Yayınlanan yeni bir araştırmaya göre, kız öğrencilerin daha fazla olduğu okullara giden kızların yanı sıra daha yüksek sayıda üniversite eğitimli ebeveynlerin yeme bozukluğu teşhisi konması daha olasıdır. Uluslararası Epidemiyoloji Dergisi.

Anoreksiya nervoza, bulimia nervoza ve aşırı yeme bozukluğu gibi yeme bozuklukları, ergen kızların yüzde 5,7'sini etkiliyor. 30 kişilik bir sınıfta bu neredeyse iki öğrenci. Yeme bozuklukları çok ciddi durumlardır: Bulimia nervozalı bir kişinin genç yaşta ölme olasılığı, onsuz birine göre yaklaşık iki kat daha fazladır, anoreksiya nervozalı birinin ise genç yaşta ölme olasılığı yaklaşık altı kat daha fazladır.

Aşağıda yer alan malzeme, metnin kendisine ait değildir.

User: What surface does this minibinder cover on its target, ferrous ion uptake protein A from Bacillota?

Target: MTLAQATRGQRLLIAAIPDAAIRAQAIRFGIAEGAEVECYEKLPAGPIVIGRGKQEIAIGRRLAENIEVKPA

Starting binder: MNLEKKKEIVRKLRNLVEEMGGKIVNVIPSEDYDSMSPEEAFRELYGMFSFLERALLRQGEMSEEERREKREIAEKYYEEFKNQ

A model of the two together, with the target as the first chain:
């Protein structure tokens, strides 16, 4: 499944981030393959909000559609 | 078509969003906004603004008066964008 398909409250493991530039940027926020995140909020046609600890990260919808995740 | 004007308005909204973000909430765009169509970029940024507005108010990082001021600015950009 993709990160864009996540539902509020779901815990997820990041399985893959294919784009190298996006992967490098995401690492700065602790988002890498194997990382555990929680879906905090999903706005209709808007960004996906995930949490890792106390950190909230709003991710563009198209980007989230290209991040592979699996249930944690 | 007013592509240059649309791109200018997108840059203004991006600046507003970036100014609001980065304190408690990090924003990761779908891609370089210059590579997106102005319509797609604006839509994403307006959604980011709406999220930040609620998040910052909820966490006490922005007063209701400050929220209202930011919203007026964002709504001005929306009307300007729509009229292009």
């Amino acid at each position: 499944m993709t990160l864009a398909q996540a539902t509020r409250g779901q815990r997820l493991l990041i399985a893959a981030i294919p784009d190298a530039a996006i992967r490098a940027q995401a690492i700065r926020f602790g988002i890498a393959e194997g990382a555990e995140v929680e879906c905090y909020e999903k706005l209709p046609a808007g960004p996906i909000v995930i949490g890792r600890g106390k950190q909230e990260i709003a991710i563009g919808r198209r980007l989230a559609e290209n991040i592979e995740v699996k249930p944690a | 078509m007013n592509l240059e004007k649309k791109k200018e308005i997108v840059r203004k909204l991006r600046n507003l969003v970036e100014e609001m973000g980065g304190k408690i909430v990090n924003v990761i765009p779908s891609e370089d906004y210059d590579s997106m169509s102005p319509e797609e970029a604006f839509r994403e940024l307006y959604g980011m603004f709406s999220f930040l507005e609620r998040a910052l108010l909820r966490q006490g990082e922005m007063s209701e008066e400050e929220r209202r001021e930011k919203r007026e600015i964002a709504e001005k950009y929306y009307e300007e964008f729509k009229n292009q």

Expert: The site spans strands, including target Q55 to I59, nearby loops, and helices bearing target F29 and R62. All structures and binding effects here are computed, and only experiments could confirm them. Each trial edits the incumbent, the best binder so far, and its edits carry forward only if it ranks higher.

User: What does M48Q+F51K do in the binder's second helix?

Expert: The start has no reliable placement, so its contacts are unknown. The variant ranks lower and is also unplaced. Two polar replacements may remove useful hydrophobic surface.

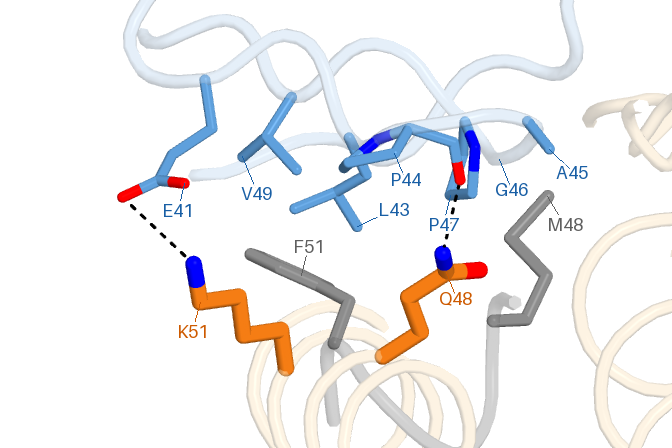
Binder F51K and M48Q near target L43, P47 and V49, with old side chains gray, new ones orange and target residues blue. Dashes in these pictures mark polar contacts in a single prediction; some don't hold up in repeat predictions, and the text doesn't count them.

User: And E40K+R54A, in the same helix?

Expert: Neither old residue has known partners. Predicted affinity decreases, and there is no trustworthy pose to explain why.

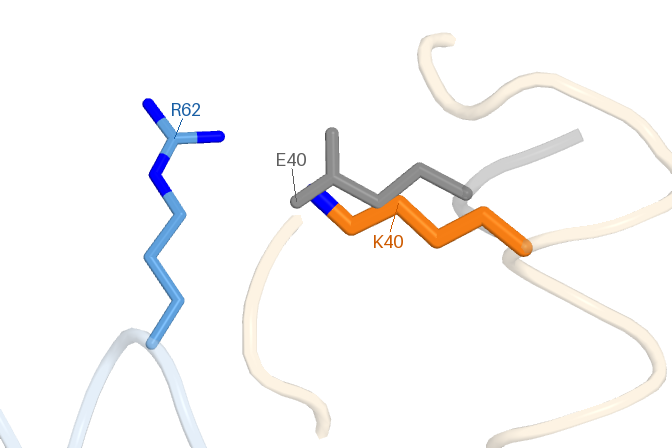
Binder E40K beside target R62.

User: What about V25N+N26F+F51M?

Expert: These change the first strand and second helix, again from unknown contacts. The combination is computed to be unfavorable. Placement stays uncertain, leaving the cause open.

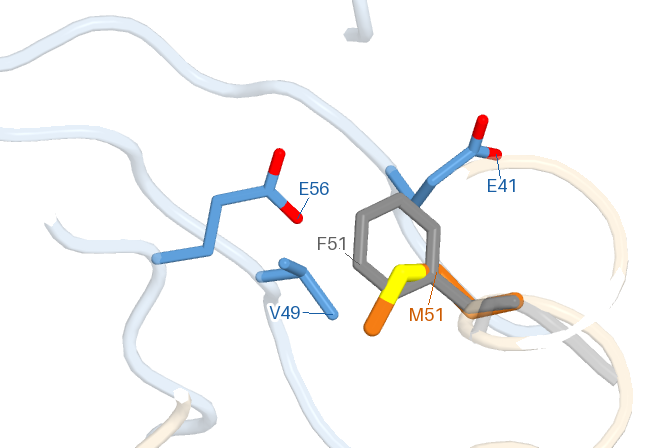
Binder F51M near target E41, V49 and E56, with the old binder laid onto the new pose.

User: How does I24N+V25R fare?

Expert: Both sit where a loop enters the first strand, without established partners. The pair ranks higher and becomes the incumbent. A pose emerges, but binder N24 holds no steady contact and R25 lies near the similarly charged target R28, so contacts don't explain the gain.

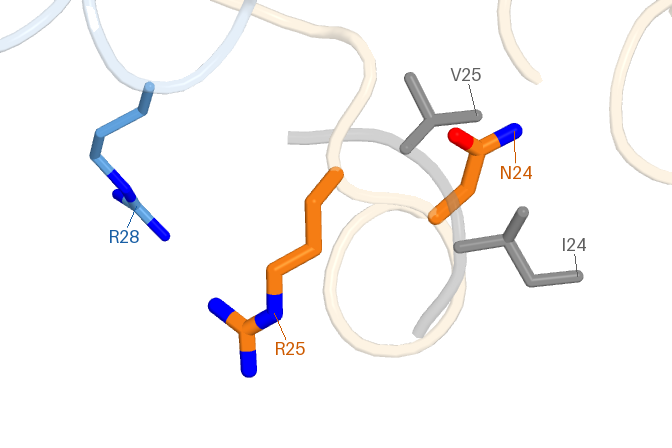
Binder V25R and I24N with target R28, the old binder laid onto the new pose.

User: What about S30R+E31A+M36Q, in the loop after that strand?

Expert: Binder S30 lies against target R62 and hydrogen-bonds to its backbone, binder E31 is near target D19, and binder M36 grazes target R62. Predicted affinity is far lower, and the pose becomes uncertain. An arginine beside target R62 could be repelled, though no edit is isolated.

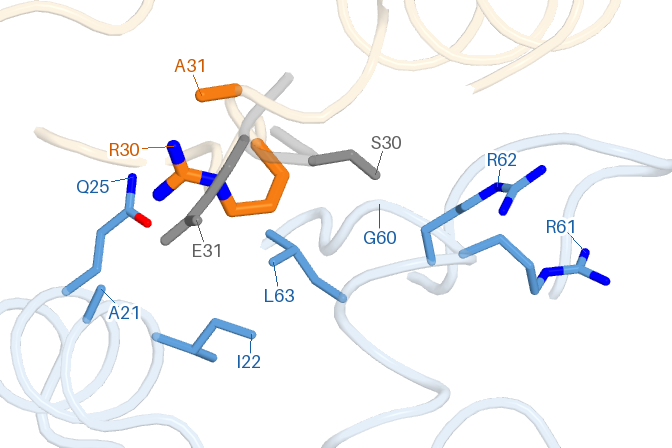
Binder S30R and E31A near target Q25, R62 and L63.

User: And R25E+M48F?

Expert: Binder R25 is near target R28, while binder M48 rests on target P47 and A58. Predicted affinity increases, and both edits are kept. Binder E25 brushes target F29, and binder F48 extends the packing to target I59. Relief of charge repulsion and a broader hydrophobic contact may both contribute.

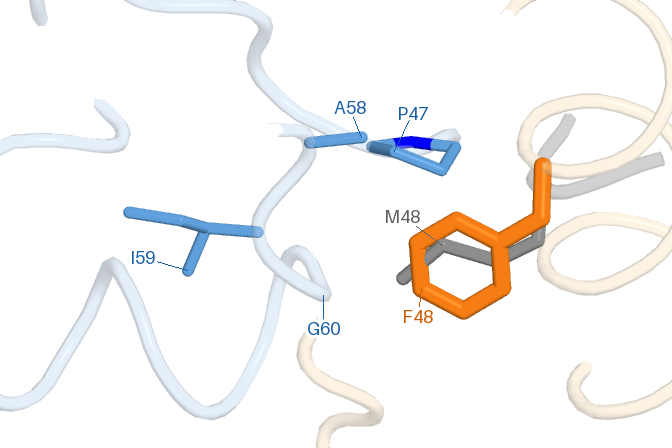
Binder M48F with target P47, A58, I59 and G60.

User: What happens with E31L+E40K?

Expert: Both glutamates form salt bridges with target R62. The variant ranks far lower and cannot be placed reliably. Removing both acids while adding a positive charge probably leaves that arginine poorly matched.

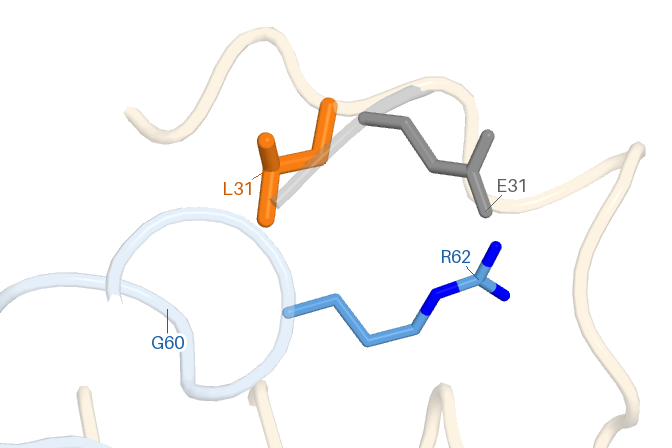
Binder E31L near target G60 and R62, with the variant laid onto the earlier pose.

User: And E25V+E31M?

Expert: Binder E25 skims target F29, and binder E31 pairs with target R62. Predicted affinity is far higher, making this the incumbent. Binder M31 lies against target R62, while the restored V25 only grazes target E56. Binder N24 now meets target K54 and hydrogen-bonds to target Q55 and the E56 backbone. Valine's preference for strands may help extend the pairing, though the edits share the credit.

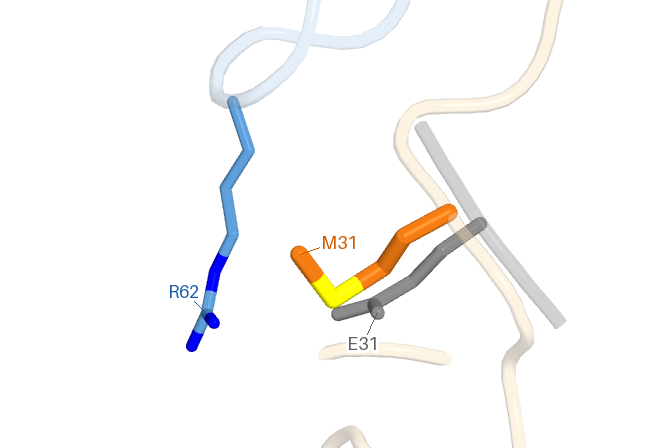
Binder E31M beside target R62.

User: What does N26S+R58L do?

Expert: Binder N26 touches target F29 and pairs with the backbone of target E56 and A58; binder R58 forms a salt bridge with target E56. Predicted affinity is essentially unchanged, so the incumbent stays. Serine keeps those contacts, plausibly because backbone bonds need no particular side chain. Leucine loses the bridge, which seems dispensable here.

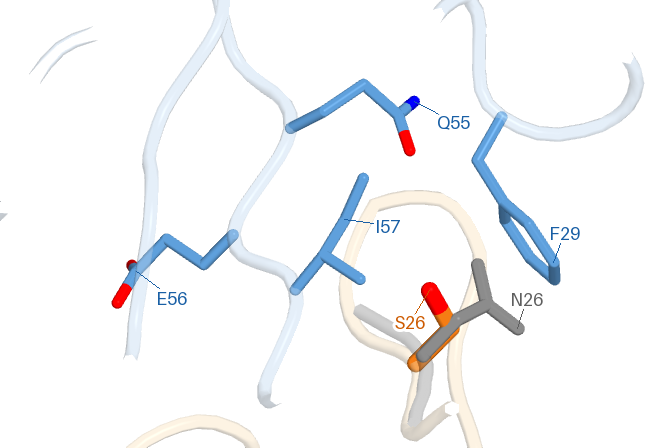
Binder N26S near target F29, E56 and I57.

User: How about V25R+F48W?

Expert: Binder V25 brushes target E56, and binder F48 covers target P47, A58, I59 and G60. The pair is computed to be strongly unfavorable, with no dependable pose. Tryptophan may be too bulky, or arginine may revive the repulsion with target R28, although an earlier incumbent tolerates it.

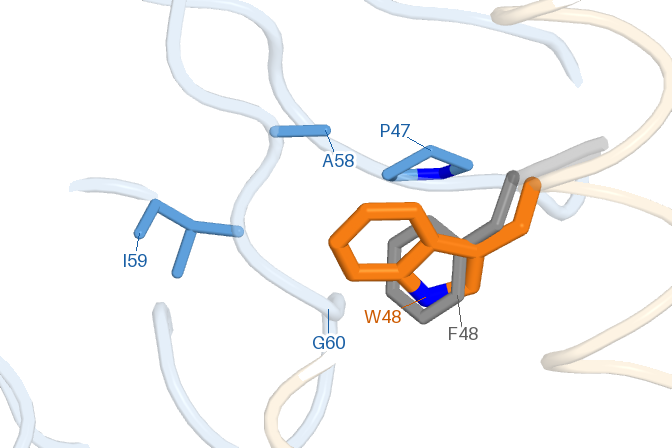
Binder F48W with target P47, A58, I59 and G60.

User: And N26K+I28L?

Üniversitesi'nden Çocuk ve Ergen Psikiyatristi çalışma lideri Dr. Helen Bould, "Yeme bozukluklarının, onlardan muzdarip gençlerin yaşamları üzerinde muazzam bir etkisi vardır - risk faktörlerini anlamak önemlidir, böylece onları ele alabiliriz" Oxford Psikiyatri Bölümü.

"Uzun zamandır bu alandaki klinisyenler, bazı okullardan yeme bozukluğu olan gençleri diğerlerinden daha fazla gördüklerini belirttiler, ancak bu, durumun böyle olduğuna dair ilk ampirik kanıt."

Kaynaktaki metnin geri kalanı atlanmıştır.